Looking at the EUR/USD daily chart above, we see a failed test on the strong sentiment and technical region of 1.16. As mentioned previously, bollinger bands continue to play an important role in our technical analysis and once again it has proven so. After the rejection by the lower bollinger band and 1.16, the EUR/USD has risen above 1.17 and is now testing the middle bollinger band.
If the bullish recovery continues, it is likely that the strong sentiment and technical region of 1.18 will function as a significant resistance. Beyond that, we see the upper bollinger band as an extended target. Any bearish return will likely see the lower bollinger band function as a support again.
The S&P 500 has risen for 3 days in a row. This is a strong indication of risk appetite. As mentioned in our previous update, it is important to ascertain the ongoing sentiment of the market. If the risk aversion recedes, we may see a reversal of the current price action. This is happening now as the EUR/USD has risen 3 days in a row too. We urge our readers to continue monitoring the market sentiment so as to avoid unnecessary losses.
In the Retail Sentiment Analysis update released for our members on Monday, there was a significant rise in bullish sentiment for the EUR/USD. We made special mention of it then and would like to congratulate all members who have factored this in their forex planning.
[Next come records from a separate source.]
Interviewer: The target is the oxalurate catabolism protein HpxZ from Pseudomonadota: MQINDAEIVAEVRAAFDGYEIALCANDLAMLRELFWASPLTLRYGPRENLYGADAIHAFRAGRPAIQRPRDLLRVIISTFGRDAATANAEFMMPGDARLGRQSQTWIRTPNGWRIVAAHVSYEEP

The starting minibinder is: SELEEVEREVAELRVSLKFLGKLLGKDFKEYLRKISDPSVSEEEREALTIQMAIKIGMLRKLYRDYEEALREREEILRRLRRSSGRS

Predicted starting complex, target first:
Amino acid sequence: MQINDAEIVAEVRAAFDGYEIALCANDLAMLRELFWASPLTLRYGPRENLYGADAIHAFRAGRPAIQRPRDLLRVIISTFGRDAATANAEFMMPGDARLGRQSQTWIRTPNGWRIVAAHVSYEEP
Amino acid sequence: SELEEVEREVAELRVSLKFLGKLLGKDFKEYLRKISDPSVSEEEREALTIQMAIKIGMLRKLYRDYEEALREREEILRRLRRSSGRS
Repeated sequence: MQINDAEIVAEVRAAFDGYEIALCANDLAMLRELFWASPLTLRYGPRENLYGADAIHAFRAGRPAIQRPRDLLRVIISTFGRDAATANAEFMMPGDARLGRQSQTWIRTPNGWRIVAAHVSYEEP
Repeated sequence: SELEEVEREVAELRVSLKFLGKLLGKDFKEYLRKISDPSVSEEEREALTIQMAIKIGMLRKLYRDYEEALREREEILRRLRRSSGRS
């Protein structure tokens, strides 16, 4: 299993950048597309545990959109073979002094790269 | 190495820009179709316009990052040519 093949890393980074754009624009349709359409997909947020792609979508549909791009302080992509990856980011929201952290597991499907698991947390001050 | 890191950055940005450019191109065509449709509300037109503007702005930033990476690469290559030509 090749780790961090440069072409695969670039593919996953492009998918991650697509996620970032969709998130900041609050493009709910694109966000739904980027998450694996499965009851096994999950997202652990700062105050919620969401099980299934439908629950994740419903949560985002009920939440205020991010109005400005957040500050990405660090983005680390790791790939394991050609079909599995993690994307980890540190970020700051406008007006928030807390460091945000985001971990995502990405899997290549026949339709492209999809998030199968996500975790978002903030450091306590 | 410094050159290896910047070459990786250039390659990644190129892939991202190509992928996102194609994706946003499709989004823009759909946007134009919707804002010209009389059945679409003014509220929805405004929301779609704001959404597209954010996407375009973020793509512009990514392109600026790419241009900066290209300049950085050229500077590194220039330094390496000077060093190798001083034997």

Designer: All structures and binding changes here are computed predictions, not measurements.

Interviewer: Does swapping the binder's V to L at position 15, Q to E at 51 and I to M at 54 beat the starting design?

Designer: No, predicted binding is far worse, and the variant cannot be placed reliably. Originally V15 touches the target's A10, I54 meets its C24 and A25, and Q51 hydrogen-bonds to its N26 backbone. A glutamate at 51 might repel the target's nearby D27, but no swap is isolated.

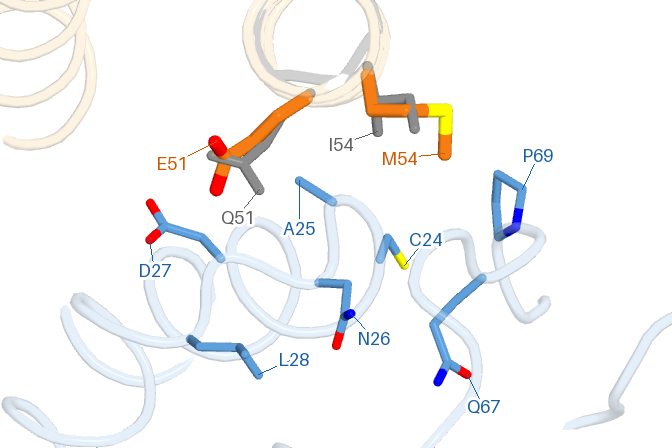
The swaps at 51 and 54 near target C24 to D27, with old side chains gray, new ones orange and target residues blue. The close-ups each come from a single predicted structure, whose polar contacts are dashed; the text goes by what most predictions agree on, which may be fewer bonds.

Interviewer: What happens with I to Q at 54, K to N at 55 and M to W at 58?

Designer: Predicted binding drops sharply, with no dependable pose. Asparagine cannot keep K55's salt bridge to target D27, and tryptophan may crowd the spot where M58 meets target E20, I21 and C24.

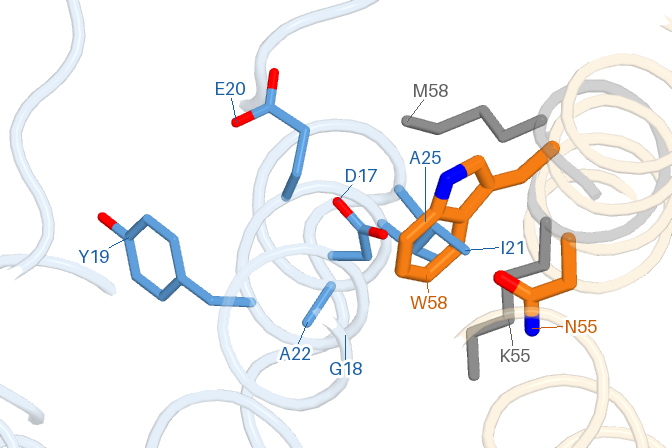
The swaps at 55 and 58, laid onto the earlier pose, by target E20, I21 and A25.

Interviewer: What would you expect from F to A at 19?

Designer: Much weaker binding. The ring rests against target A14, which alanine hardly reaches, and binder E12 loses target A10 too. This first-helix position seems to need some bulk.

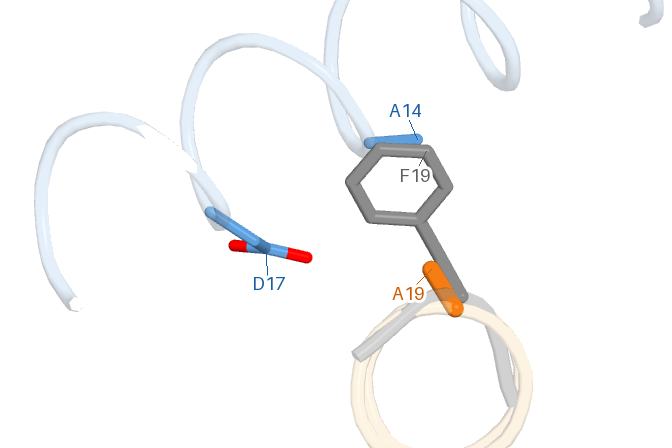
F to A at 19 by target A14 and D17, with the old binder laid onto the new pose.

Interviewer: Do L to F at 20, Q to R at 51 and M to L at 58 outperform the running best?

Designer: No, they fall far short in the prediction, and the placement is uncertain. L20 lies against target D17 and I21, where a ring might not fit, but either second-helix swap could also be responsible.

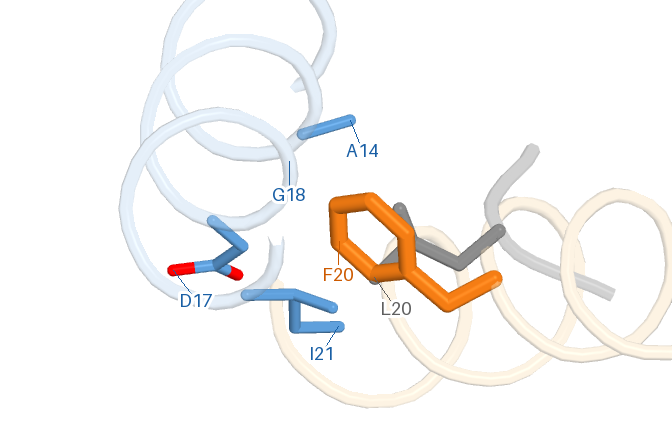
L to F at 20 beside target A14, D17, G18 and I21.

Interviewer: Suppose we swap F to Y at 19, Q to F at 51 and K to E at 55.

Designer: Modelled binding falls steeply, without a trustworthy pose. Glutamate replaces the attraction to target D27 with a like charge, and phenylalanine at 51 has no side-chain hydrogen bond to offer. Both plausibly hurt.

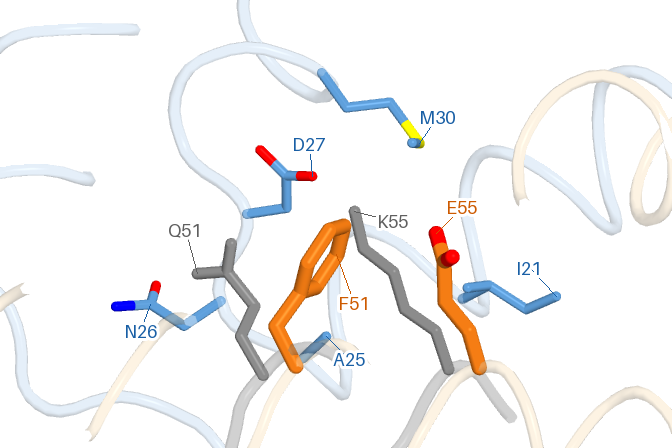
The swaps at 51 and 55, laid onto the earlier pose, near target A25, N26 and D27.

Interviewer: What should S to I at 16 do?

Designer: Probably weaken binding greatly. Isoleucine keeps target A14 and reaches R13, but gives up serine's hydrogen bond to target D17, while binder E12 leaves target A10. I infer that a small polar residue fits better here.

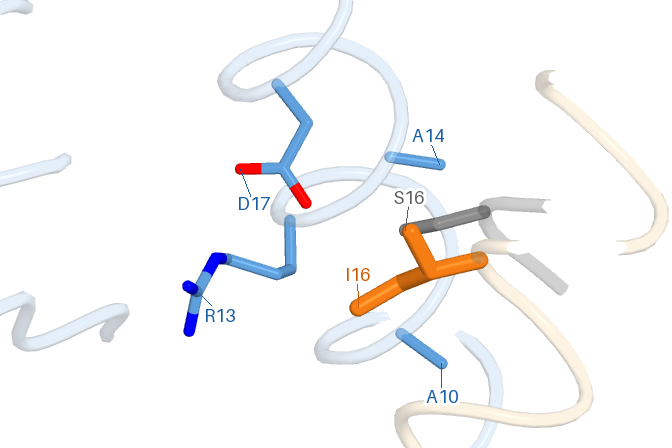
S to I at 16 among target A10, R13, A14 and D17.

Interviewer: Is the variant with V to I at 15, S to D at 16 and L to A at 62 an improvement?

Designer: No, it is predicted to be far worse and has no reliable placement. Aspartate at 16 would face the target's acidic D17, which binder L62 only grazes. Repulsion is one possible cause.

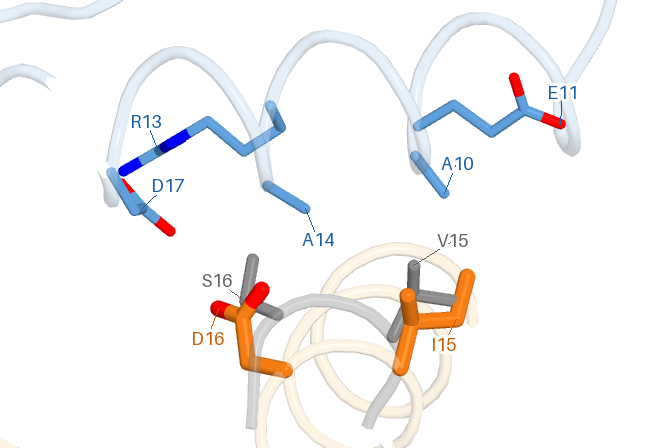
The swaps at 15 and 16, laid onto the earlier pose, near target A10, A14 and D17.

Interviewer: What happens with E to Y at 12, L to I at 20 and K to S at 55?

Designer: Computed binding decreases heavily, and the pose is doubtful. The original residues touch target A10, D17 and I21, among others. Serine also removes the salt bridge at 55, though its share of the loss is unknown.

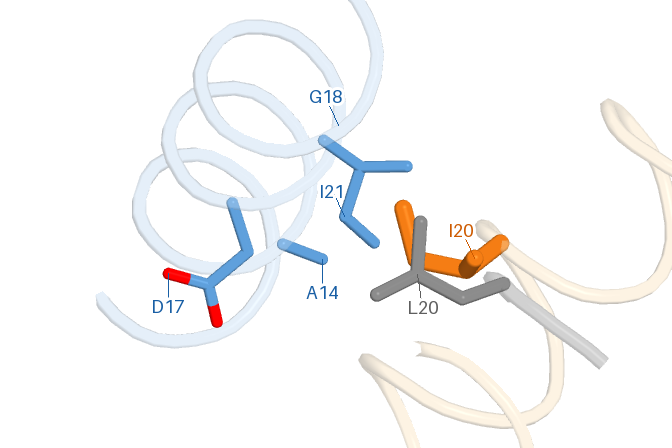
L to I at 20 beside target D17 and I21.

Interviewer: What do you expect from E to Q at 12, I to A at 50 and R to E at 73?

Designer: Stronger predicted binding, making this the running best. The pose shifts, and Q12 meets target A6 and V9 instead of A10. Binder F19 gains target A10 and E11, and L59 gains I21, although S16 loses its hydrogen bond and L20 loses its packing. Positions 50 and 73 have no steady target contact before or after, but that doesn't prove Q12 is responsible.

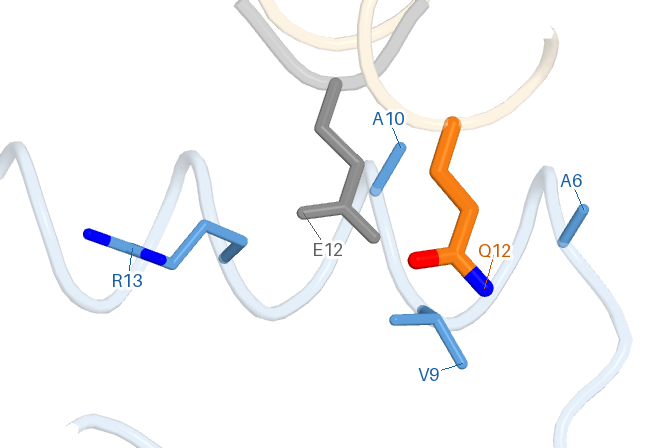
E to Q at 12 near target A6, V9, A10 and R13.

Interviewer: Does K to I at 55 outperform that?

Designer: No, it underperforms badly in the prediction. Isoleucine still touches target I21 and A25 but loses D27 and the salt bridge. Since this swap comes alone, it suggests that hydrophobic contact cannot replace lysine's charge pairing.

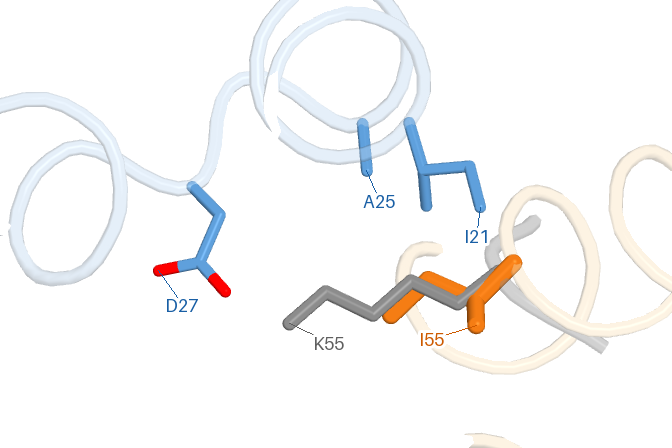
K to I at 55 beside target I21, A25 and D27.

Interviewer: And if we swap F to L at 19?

The US Federal Fund Rate event is due later and it is expected to hold rates at <0.25%. As the FOMC statement will be released, do be on the lookout for any expected developments. Monetary policy statements are given much attention by analysts and investors as it has an impact on the economy. The minutes will be analyzed thoroughly for insights on the economic policy ahead. Significant volatility may be generated if there are unexpected revelations.
The US-Non Farm Payroll is due this Friday and many will be analyzing the numbers closely as employment is a fundamental component of the economy. It leads to consumer spending and hence retail sales. A low unemployment rate is an indicator of a healthy functioning economy. The US NFP is released by the U.S. Bureau of Labor Statistics on a monthly basis that represents the total number of employed US workers, excluding the following employees:
– general government employees
– private household employees
– employees of nonprofit organizations which provide assistance to individuals
– farm employees
Therefore if there is any unexpected development, price volatility may increase.
Lastly, the US Presidential Election is underway and at this point in time, there is no significant impact on the price action. Having said so, as the counts approach the end, we need to be vigilant against any possible volatility upon the determination of the winner.